Keberadaan peraturan CSR yang tidak signifikan menimbulkan beragam argumentasi, satu kasus dari pihak birokrasi, yaitu dinas pemerintahan terkait “Saya masuk pintu ruangan dinas sambil membawa proposal kerjasama, lalu seorang bapak – bapak nyeletuk, kalo mau cari dana ke perusahaan swasta saja dik, mereka akan mengucurkan dana untuk bantuan, karena itu memang kewajibannya, kalau kalian ke dinas kami tidak punya dana untuk hal itu, padahal bapak yang berbicara belum memberikan kesempatan kepada kami untuk menjelaskan maksud dari proposal yang kami ajukan, menurut saya kasus semacam ini berpotensi mengalihbebankan tanggung jawab pembangunan pemerintah kepada perusahaan.” Ungkap Anggi salah satu humas KKN 101 UMM
Pandangan dinas terkait mengenai gambaran kewajiban CSR mendatangkan tanda tanya yang besar, penyimpangan tugaslah yang akhirnya menjadi perhatian selanjutnya. Setidaknya lebih dari 50 Kab/ Kota di Indonesia mulai mengeluarkan Perda terkait kewajiban dana CSR, namun hanya sebagian kecil daerah yang mendapatkan impact dari perda CSR.

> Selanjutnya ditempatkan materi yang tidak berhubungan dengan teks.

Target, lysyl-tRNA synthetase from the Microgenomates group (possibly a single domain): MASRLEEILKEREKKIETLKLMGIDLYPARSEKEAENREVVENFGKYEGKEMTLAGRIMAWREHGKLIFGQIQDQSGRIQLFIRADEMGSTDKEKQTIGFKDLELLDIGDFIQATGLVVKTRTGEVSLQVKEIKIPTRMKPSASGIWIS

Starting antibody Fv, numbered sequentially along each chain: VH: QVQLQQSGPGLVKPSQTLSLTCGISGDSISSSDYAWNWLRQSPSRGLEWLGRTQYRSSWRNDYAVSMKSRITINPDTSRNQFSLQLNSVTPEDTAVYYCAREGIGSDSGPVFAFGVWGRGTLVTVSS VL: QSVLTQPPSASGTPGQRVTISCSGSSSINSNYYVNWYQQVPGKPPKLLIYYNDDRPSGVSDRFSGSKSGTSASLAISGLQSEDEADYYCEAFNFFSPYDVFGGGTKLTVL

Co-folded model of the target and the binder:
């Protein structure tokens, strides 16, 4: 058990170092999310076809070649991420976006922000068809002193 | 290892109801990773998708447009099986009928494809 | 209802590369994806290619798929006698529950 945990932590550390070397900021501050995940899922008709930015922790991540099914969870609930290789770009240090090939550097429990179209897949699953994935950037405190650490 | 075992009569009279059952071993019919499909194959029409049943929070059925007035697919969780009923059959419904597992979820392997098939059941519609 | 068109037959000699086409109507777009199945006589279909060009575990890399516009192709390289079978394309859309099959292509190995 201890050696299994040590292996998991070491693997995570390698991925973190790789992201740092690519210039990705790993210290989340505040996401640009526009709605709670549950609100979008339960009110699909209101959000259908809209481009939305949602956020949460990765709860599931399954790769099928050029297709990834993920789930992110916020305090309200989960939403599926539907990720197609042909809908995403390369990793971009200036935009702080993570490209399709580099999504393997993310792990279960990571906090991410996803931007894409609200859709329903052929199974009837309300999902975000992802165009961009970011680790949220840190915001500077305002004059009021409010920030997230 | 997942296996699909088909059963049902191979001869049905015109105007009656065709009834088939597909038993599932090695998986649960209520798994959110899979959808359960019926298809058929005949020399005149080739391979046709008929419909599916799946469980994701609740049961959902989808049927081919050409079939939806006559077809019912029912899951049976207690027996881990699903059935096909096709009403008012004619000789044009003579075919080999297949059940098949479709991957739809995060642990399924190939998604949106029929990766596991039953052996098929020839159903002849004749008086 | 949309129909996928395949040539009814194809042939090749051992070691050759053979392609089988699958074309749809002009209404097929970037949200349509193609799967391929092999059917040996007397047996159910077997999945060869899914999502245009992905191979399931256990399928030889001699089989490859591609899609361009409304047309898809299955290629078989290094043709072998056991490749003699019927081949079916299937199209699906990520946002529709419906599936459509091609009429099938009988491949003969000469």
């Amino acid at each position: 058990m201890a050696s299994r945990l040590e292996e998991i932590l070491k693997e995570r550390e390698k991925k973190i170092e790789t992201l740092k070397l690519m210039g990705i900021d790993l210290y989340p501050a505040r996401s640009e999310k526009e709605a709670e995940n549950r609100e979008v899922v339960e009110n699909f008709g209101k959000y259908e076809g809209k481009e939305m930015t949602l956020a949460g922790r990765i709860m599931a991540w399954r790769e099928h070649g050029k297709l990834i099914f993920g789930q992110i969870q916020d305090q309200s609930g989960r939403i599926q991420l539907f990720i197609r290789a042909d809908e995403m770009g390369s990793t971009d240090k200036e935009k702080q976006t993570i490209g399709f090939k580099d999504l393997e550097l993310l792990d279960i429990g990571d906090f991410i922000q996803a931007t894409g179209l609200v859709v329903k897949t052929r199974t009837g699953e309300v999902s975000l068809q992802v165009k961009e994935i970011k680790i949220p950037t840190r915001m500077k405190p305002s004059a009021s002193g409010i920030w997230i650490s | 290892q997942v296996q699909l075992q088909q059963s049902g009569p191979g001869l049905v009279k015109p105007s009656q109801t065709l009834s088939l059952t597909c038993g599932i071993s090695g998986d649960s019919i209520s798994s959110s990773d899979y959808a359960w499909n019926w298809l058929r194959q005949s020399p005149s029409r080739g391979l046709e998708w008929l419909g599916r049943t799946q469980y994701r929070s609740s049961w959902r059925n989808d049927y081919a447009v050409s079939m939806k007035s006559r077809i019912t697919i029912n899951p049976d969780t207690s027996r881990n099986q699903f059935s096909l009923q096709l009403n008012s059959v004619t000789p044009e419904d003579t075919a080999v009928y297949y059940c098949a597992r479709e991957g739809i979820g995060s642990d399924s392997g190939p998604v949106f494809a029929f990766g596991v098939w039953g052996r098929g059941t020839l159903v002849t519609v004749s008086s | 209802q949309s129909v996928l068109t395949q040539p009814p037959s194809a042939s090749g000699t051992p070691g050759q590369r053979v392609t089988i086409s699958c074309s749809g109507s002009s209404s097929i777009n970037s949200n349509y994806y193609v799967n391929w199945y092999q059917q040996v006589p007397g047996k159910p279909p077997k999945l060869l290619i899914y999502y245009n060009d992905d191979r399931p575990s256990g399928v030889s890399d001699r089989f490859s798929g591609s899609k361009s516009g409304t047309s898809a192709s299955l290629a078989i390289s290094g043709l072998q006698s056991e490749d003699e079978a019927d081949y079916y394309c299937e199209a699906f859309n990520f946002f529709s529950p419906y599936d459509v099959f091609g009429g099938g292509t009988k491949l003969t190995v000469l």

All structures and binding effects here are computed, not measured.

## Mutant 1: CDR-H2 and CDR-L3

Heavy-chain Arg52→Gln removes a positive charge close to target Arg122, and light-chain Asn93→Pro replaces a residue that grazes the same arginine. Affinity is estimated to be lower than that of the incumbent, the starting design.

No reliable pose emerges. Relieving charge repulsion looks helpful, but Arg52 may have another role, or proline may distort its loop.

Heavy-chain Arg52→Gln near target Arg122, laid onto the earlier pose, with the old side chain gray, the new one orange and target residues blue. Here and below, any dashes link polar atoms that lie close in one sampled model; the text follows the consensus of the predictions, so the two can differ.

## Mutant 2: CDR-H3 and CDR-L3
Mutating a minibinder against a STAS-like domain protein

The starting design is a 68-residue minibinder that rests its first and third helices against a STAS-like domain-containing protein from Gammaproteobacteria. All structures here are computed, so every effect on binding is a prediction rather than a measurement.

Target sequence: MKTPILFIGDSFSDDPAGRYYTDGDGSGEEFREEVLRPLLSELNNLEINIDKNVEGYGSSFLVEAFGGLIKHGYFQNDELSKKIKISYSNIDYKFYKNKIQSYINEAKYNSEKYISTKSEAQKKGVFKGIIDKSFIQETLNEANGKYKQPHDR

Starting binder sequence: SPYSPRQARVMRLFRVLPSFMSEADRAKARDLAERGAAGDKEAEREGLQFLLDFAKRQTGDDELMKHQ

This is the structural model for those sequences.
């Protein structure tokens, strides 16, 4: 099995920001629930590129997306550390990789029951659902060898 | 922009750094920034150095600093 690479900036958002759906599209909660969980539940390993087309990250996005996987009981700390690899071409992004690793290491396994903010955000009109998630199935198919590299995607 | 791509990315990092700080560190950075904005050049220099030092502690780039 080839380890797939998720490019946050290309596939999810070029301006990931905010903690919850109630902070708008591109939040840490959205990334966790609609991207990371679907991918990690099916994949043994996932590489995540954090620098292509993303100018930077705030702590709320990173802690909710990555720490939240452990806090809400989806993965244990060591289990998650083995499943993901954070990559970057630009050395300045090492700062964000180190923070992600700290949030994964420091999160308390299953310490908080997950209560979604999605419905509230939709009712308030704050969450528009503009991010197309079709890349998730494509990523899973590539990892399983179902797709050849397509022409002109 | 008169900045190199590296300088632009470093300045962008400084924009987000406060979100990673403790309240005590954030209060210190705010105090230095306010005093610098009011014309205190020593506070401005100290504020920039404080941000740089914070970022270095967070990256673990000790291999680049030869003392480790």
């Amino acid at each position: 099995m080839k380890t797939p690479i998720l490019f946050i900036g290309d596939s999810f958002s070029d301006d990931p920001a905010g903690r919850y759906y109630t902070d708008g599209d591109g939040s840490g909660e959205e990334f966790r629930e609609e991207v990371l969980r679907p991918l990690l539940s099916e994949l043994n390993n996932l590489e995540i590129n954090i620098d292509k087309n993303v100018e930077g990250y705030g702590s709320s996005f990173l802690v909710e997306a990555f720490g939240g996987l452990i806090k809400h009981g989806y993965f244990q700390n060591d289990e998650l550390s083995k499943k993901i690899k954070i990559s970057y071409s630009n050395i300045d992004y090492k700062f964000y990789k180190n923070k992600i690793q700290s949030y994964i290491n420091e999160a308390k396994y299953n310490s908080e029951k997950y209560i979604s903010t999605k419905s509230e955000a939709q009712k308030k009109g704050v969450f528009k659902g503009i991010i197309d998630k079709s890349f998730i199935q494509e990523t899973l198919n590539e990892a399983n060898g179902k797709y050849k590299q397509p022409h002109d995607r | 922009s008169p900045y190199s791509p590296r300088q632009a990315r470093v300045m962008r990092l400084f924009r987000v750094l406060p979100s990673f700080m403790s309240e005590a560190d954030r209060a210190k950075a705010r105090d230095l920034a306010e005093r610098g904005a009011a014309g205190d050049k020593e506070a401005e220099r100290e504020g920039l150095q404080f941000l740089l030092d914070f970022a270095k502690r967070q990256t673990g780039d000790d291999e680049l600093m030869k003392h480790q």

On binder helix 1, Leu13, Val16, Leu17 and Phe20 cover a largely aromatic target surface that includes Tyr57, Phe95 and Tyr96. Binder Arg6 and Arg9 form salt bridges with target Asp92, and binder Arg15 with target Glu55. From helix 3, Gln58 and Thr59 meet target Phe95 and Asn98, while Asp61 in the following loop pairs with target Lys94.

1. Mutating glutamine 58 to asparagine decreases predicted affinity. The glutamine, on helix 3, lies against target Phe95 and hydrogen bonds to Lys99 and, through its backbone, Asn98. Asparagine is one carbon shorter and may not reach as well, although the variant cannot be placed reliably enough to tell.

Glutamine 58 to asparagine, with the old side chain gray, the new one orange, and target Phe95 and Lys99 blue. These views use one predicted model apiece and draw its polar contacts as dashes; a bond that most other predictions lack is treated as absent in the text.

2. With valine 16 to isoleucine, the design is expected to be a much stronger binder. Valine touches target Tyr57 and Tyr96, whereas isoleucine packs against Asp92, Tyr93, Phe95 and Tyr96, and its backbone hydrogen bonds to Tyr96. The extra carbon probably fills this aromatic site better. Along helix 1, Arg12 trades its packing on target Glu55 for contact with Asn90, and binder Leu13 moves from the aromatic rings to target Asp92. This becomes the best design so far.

“Sebagai mahasiswa yang berperan sebagai agen perubahan kecewa dengan sikap birokrasi pemerintahan, padahal bukan tidak mungkin kami membantu program kerja yang telah coba mereka buat, tapi saya bersyukur tidak semua dinas menolak kerja sama yang kami ajukan, karena sejak awal kami menghindari sponsor dari pihak swasta karena terkesan dana CSR yang mereka keluarkan adalah dana untuk mencitrakan diri, dan itu tidak sebanding dengan dampaknya yang sangat luas.” Lanjut humas KKN 101 UMM ini.